Als Ergebnis sehen wir, dass sich eine ökologische Klasse herausbildet und gestärkt werden muss.
ZEIT ONLINE: Wer gehört ihr an?
Schultz: Sie besteht aus all denjenigen, die gegen die Praktiken der Produktion selbst und deren Horizont kämpfen. Ihr gemeinsames Interesse ist auf die Erhaltung der lokalen und planetarischen Lebensbedingungen gerichtet. Ihr Kampf will die Bewohnbarkeit der Erde erhalten.
ZEIT ONLINE: Wer ist das Subjekt in dieser Geschichte?
Schultz: Die Zeitungen sind voll von Beispielen neuer Gegnerschaften.
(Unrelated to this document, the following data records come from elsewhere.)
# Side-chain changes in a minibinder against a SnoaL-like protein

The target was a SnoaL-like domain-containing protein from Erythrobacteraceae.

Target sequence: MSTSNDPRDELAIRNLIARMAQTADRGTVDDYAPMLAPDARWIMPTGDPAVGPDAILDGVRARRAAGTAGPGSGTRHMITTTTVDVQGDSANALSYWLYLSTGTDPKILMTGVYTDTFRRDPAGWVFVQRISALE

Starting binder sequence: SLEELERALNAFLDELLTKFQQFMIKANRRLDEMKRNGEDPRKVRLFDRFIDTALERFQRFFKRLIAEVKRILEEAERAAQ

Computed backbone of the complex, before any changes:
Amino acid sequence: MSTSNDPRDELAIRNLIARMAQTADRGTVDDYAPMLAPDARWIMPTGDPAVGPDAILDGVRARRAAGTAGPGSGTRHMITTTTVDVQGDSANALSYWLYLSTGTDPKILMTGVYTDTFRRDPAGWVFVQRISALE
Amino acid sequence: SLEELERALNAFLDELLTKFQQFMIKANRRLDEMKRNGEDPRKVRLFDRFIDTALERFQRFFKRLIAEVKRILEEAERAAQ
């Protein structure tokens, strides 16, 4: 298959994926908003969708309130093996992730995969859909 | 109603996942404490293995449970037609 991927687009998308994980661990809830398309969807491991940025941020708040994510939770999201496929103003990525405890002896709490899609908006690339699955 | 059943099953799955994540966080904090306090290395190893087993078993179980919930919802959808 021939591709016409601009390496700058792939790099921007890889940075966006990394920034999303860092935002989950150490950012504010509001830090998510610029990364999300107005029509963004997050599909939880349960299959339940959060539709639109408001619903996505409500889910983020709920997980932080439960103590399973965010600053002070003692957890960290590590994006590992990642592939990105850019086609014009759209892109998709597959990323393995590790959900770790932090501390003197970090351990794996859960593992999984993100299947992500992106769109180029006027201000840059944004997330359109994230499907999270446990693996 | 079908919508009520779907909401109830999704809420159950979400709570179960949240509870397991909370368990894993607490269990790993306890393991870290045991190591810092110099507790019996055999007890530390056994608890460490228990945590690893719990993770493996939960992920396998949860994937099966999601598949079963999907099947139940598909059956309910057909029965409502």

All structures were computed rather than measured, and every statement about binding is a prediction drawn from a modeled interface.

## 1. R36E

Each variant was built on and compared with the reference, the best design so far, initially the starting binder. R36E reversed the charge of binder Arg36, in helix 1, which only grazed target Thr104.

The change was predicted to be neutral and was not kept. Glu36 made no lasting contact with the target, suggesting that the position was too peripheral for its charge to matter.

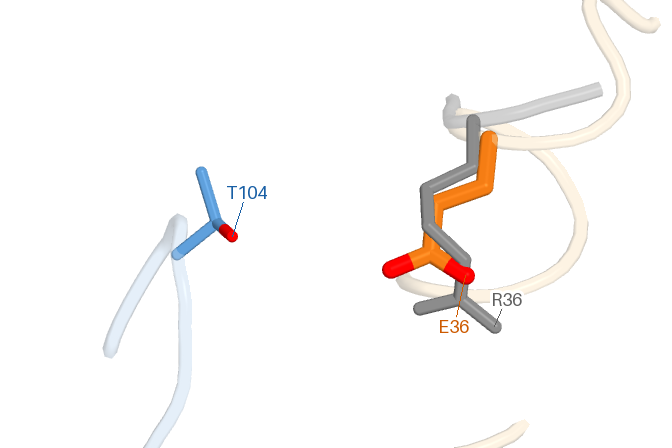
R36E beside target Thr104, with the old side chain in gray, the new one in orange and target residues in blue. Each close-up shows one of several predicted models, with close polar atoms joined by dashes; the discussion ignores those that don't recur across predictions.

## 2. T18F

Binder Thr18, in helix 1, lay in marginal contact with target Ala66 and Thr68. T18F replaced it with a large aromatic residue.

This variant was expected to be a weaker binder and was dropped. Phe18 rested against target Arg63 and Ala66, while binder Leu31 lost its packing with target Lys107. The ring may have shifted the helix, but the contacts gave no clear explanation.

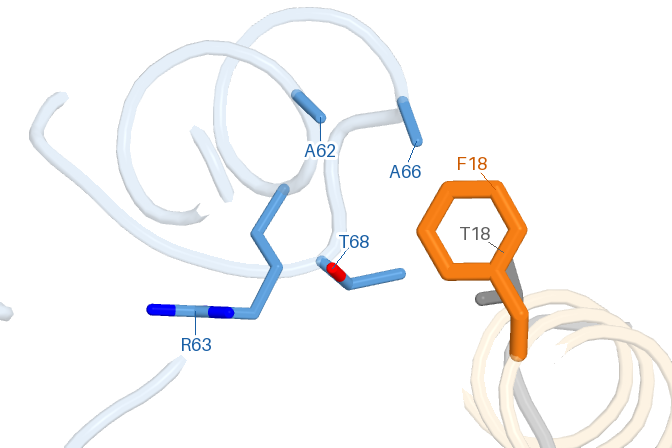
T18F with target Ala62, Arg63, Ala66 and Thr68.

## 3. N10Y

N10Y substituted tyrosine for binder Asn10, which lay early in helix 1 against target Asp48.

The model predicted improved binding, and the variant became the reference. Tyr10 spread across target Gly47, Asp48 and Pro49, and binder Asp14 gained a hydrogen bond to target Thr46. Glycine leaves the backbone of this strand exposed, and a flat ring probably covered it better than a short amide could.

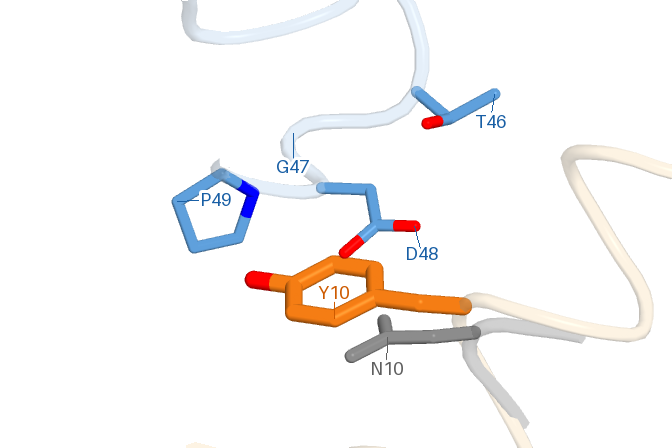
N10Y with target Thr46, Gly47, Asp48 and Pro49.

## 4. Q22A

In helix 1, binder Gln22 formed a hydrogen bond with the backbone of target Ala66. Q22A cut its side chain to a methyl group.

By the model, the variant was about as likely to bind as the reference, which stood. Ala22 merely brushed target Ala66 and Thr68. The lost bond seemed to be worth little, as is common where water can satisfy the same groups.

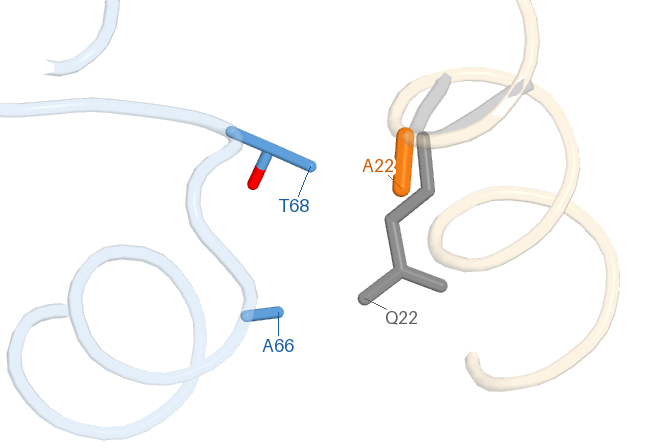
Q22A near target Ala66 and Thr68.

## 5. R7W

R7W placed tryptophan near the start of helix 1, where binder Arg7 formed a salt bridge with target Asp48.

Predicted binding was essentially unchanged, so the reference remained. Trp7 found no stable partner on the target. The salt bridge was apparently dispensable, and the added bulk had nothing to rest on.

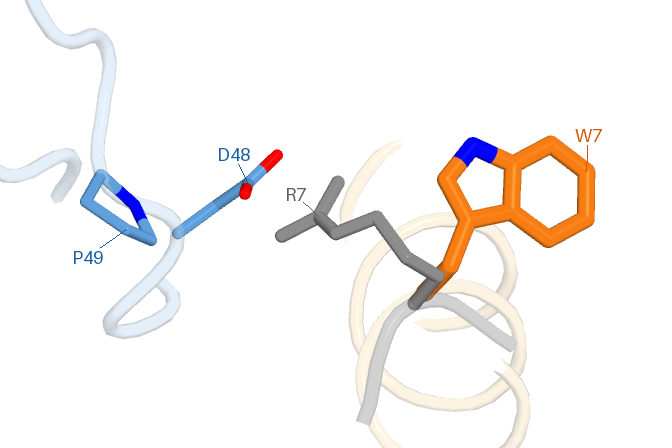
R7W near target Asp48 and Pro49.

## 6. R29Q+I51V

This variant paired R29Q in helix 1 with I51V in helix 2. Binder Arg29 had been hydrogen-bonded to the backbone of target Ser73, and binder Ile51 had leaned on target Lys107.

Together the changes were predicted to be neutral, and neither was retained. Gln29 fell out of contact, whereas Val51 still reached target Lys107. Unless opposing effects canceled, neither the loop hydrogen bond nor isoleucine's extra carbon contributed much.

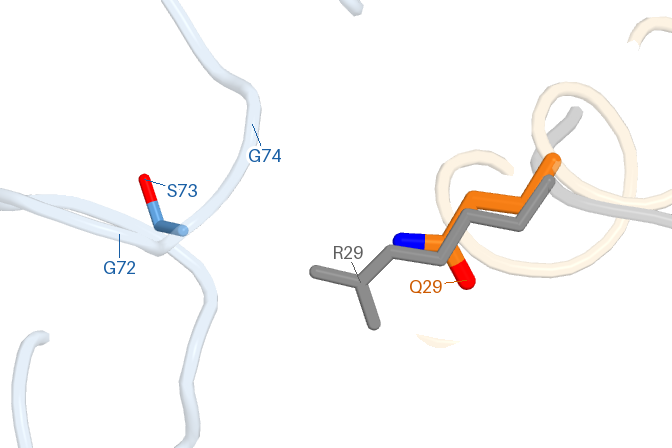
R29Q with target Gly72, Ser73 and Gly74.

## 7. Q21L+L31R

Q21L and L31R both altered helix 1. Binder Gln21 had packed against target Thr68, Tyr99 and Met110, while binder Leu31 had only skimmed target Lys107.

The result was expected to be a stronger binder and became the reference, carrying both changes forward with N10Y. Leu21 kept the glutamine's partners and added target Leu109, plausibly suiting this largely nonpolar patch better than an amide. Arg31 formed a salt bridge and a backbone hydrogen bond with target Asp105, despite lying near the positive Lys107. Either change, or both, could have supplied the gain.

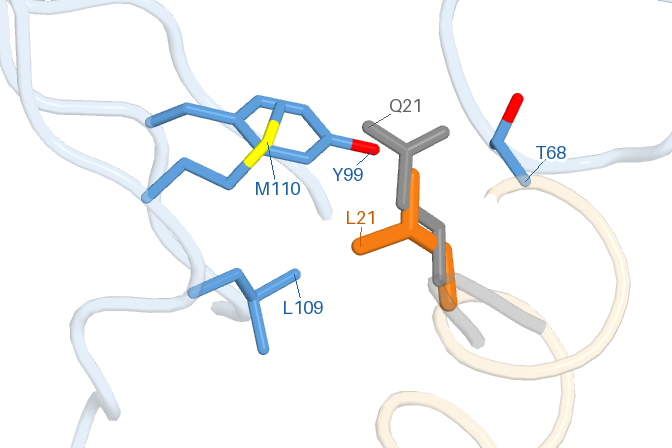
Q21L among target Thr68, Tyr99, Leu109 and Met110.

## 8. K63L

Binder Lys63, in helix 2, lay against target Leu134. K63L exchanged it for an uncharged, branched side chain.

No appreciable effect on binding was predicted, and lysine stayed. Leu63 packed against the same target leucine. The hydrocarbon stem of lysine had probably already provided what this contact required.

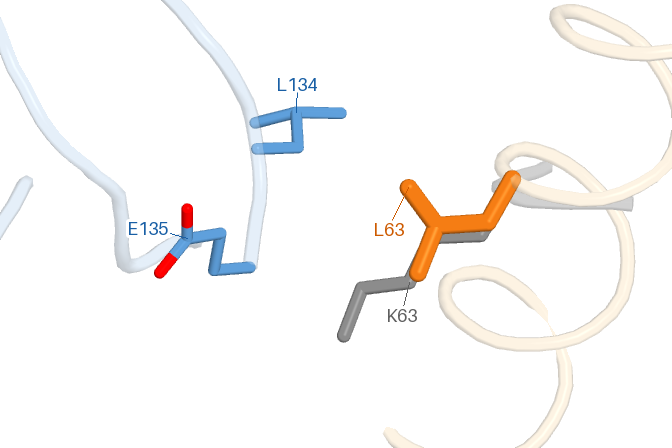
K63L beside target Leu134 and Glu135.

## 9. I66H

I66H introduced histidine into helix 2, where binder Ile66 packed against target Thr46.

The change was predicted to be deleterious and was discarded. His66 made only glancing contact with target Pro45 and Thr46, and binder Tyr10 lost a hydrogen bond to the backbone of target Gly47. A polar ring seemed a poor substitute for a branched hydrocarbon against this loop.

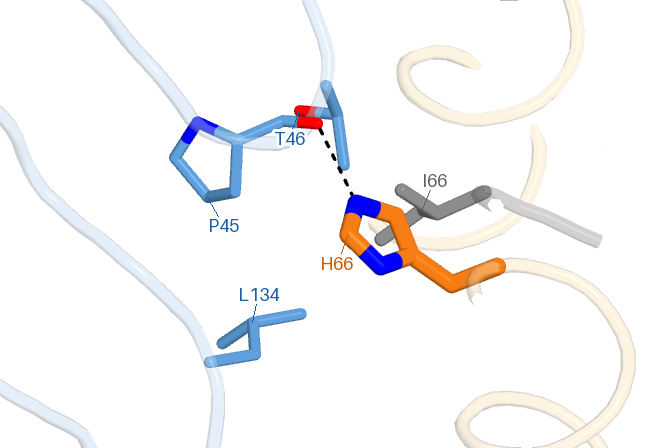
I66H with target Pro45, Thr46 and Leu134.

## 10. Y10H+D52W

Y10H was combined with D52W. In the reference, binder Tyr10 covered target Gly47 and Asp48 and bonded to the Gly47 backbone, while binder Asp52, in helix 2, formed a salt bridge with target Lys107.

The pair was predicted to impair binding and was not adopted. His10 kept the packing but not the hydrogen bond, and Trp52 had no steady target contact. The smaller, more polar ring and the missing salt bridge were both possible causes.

In meiner dänischen Heimatstadt Aarhus hat sich eine große Gruppe von Menschen zusammengefunden, um gegen den Ausbau des Industriehafens der Stadt zu kämpfen, weil dieser das Meeresleben der Stadt zerstört und enorme CO₂-Emissionen, Verkehr und Luftverschmutzung mit sich bringen wird. Das Gleiche könnte man über die Menschen in Lützerath sagen, die gegen den Kohleabbau kämpfen. Oder über den Fall der Insel Porquerolles, den ich in meinem neuen Buch Land Sickness untersuche. Dort entsteht eine neue sozio-ökologische Spaltung in den ökologischen Ruinen einer Tourismuswirtschaft, die die Luft, das Land und die Gewässer der Insel verschmutzt. Auf der einen Seite stehen diejenigen, die den Tourismus auf der Insel aufrechterhalten oder ausbauen wollen, und auf der anderen Seite diejenigen, die dafür kämpfen, diese Praktiken einzuschränken, weil sie zerstörerische Folgen für die ökologischen Lebensbedingungen auf der Insel haben. Viele weitere Beispiele könnten angeführt werden. Immer handelt es sich um eine völlig heterogene Gruppe von Menschen, die jedoch aufgrund ihres gemeinsamen Interesses, dem buchstäblichen Raub des Bodens entgegenzutreten und seine Bewohnbarkeit zu erhalten, als eine Art geosoziales Kollektiv auftreten.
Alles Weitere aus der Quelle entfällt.